- **TASK ITEM**
Within the entries below, output exactly the lines between the line containing "Introduced into the binder, Glu18Trp, Glu27Thr" and the line containing "Phe29Asp and Glu27Gly", inclusive, and omit any picture.

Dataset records
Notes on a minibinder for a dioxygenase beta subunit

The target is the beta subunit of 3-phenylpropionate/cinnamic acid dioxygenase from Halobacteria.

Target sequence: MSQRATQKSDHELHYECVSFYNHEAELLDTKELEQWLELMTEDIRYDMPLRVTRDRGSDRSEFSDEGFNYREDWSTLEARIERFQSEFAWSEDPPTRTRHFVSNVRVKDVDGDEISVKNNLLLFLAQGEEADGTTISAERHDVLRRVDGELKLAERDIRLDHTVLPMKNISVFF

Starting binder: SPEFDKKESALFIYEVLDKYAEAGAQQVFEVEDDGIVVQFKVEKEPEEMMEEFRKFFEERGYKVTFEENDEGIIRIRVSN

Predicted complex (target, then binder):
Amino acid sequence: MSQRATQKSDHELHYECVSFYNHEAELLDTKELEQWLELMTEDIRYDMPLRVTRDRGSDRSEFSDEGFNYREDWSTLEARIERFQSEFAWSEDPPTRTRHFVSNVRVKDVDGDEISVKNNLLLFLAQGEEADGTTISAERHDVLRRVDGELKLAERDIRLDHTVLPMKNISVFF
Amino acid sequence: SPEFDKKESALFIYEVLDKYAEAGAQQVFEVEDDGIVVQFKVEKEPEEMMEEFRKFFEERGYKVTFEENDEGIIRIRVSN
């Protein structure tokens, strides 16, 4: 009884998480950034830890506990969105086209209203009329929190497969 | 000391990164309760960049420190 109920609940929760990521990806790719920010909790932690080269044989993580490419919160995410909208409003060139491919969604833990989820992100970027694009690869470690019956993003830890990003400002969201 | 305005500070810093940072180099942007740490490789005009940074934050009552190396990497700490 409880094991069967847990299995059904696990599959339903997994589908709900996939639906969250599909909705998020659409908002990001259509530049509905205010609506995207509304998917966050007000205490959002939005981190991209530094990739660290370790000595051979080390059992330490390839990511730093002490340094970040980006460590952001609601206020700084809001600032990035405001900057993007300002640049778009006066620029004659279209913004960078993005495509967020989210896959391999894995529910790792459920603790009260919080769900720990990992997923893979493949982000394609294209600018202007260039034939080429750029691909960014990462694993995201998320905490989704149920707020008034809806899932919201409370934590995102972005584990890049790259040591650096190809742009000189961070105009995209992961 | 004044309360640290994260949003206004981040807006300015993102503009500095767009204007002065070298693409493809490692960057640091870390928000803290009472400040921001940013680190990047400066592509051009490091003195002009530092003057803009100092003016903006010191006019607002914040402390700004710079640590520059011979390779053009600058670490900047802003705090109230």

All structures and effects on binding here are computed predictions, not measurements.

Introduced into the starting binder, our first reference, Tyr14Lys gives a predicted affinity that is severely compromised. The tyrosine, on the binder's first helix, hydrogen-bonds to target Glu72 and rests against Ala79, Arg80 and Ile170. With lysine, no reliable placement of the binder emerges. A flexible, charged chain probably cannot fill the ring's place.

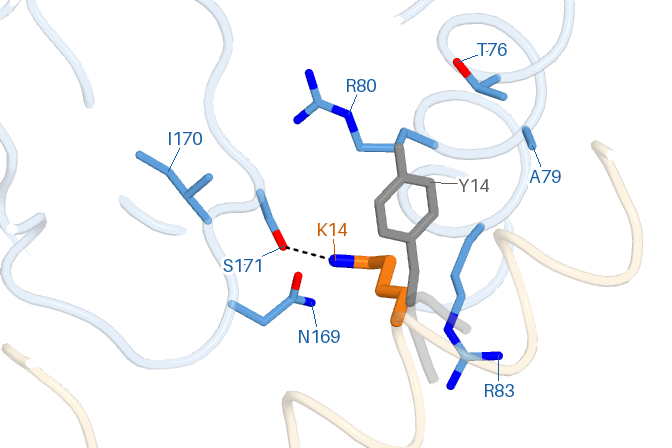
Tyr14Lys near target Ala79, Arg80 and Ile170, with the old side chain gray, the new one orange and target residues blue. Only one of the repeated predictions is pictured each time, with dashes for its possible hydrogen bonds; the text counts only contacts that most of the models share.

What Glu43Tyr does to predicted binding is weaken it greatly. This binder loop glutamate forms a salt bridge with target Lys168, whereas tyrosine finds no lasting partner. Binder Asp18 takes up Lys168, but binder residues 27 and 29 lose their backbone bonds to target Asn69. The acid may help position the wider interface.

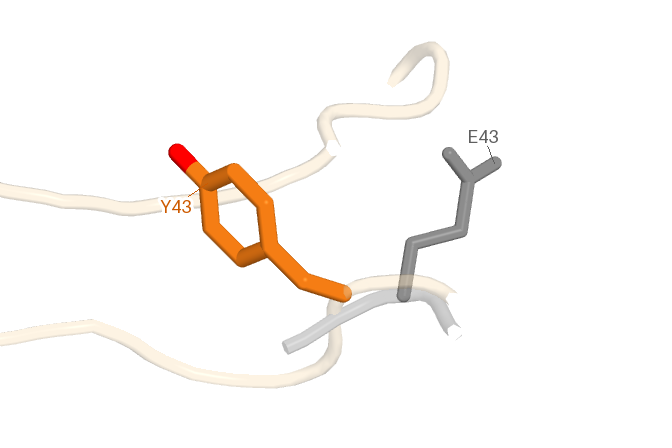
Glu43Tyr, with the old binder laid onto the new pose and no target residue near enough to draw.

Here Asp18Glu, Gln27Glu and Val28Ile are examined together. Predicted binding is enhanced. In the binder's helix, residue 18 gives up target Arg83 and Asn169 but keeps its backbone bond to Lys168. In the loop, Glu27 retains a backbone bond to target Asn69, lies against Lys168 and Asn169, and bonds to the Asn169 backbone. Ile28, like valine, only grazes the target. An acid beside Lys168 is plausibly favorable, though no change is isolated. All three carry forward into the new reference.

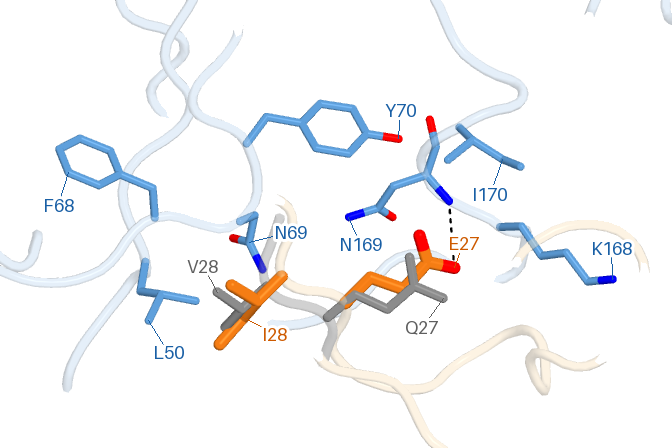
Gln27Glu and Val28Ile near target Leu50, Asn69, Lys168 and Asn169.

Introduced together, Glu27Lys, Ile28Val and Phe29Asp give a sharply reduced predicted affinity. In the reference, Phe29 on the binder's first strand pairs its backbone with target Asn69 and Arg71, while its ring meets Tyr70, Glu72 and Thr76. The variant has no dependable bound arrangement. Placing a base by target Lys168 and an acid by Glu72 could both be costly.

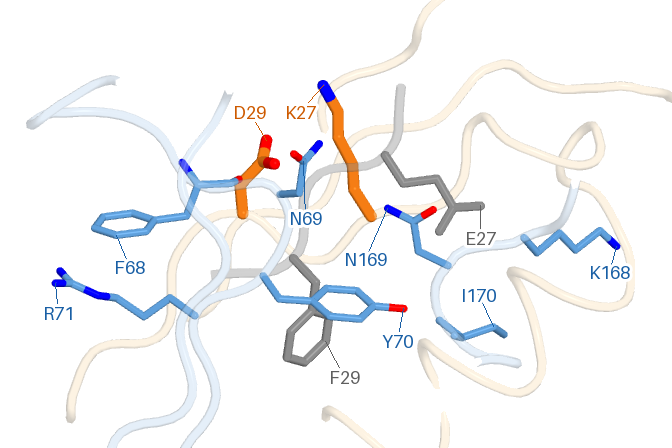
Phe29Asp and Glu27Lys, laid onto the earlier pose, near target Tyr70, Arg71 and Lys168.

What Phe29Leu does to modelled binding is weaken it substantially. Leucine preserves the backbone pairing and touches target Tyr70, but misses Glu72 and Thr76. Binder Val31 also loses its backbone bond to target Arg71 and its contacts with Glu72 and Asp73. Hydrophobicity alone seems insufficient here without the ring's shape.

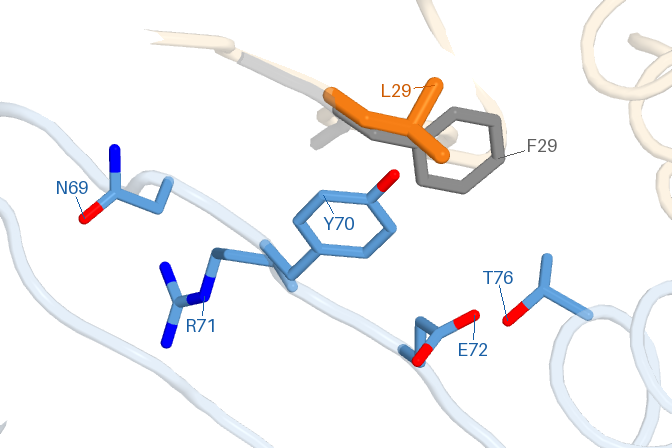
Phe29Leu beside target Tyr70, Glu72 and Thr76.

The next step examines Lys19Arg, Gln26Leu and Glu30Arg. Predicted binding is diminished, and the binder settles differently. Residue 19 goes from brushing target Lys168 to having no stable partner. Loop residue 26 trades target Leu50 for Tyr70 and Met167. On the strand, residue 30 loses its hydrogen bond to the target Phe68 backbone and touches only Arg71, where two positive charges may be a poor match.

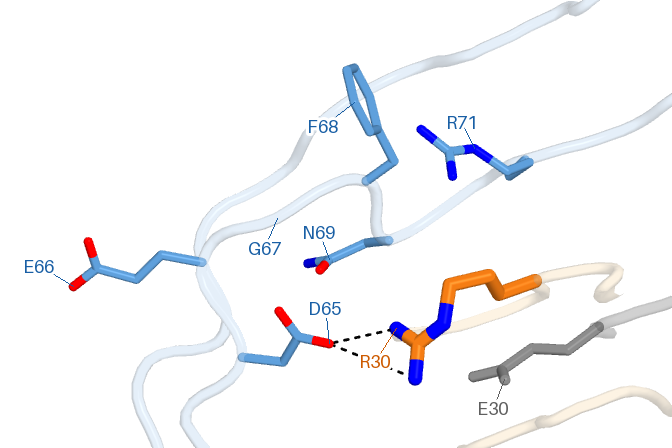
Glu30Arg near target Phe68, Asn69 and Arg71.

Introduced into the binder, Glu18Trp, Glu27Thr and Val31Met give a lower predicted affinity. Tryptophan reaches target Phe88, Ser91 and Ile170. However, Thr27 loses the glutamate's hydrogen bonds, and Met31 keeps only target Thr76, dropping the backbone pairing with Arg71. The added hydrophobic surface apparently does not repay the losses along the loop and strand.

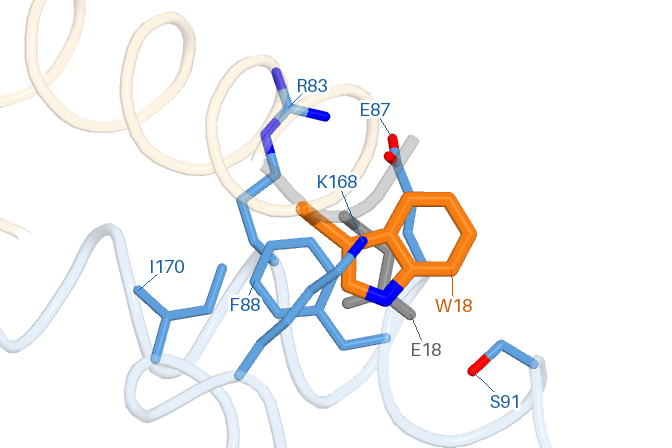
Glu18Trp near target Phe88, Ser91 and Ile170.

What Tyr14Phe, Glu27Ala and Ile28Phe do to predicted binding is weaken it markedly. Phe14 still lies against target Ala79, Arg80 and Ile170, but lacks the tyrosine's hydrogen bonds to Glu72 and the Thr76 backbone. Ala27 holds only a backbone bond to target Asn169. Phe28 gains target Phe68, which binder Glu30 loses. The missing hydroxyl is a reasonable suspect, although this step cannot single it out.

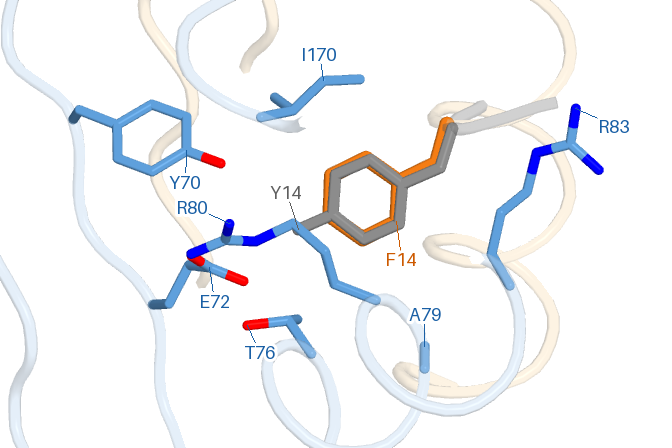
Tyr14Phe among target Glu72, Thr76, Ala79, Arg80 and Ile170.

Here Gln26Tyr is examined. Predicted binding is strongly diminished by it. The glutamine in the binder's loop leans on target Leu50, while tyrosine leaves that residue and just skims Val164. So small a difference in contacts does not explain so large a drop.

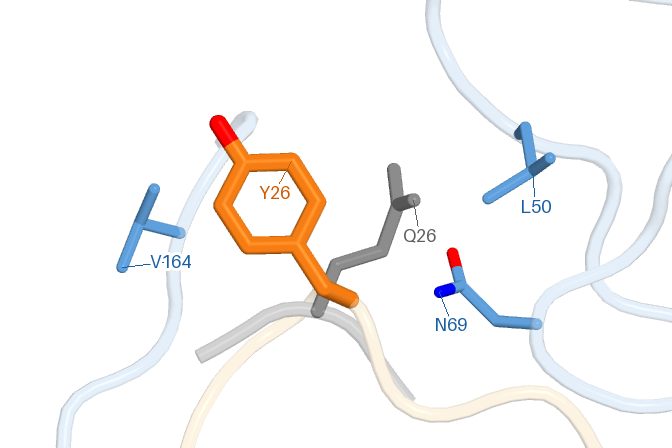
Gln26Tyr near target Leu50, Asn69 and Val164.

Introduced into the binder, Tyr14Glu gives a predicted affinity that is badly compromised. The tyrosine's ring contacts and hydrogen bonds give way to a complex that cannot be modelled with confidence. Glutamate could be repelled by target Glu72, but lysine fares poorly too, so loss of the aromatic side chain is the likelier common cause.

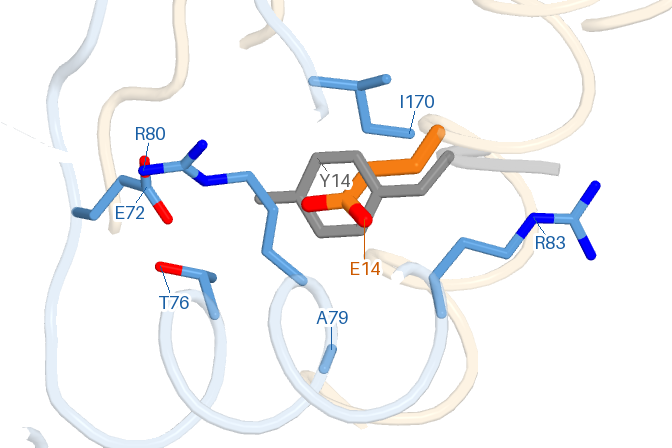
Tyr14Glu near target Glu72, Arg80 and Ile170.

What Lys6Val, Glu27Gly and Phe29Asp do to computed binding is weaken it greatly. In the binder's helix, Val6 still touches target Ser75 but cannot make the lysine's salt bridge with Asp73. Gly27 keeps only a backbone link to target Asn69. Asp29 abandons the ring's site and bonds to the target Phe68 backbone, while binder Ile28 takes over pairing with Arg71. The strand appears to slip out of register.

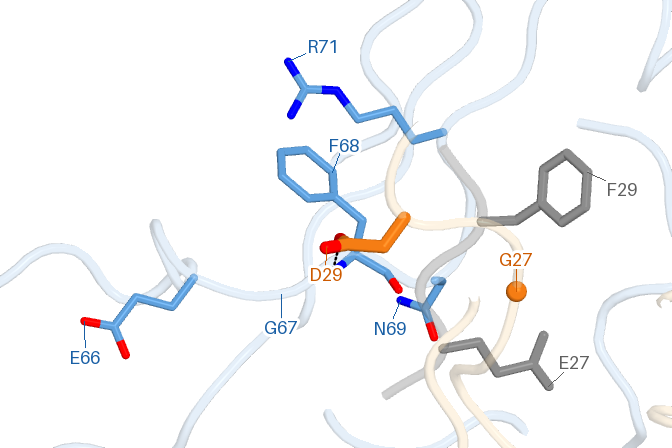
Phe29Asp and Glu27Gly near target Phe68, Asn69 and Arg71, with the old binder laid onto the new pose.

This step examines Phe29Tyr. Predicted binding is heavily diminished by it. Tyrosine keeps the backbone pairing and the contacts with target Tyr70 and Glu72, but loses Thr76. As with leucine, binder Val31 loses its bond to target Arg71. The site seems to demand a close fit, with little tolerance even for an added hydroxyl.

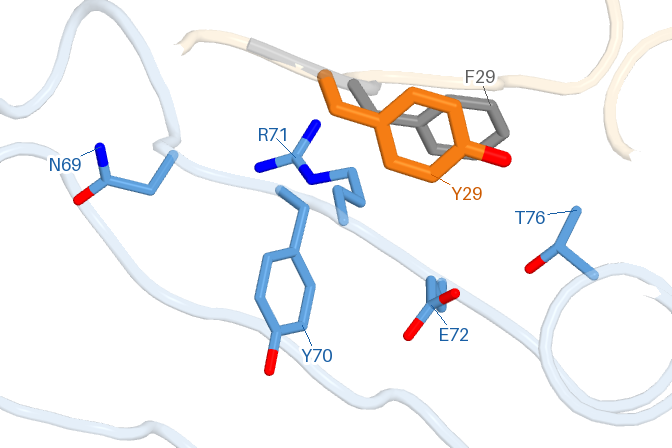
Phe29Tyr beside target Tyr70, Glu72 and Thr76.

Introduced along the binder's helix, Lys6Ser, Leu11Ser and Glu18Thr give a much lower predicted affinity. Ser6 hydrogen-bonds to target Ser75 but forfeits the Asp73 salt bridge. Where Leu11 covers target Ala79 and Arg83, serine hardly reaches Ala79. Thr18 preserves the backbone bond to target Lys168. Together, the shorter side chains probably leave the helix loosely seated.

- **EXERCISE ANSWER**
Introduced into the binder, Glu18Trp, Glu27Thr and Val31Met give a lower predicted affinity. Tryptophan reaches target Phe88, Ser91 and Ile170. However, Thr27 loses the glutamate's hydrogen bonds, and Met31 keeps only target Thr76, dropping the backbone pairing with Arg71. The added hydrophobic surface apparently does not repay the losses along the loop and strand.

Glu18Trp near target Phe88, Ser91 and Ile170.

What Tyr14Phe, Glu27Ala and Ile28Phe do to predicted binding is weaken it markedly. Phe14 still lies against target Ala79, Arg80 and Ile170, but lacks the tyrosine's hydrogen bonds to Glu72 and the Thr76 backbone. Ala27 holds only a backbone bond to target Asn169. Phe28 gains target Phe68, which binder Glu30 loses. The missing hydroxyl is a reasonable suspect, although this step cannot single it out.

Tyr14Phe among target Glu72, Thr76, Ala79, Arg80 and Ile170.

Here Gln26Tyr is examined. Predicted binding is strongly diminished by it. The glutamine in the binder's loop leans on target Leu50, while tyrosine leaves that residue and just skims Val164. So small a difference in contacts does not explain so large a drop.

Gln26Tyr near target Leu50, Asn69 and Val164.

Introduced into the binder, Tyr14Glu gives a predicted affinity that is badly compromised. The tyrosine's ring contacts and hydrogen bonds give way to a complex that cannot be modelled with confidence. Glutamate could be repelled by target Glu72, but lysine fares poorly too, so loss of the aromatic side chain is the likelier common cause.

Tyr14Glu near target Glu72, Arg80 and Ile170.

What Lys6Val, Glu27Gly and Phe29Asp do to computed binding is weaken it greatly. In the binder's helix, Val6 still touches target Ser75 but cannot make the lysine's salt bridge with Asp73. Gly27 keeps only a backbone link to target Asn69. Asp29 abandons the ring's site and bonds to the target Phe68 backbone, while binder Ile28 takes over pairing with Arg71. The strand appears to slip out of register.

Phe29Asp and Glu27Gly near target Phe68, Asn69 and Arg71, with the old binder laid onto the new pose.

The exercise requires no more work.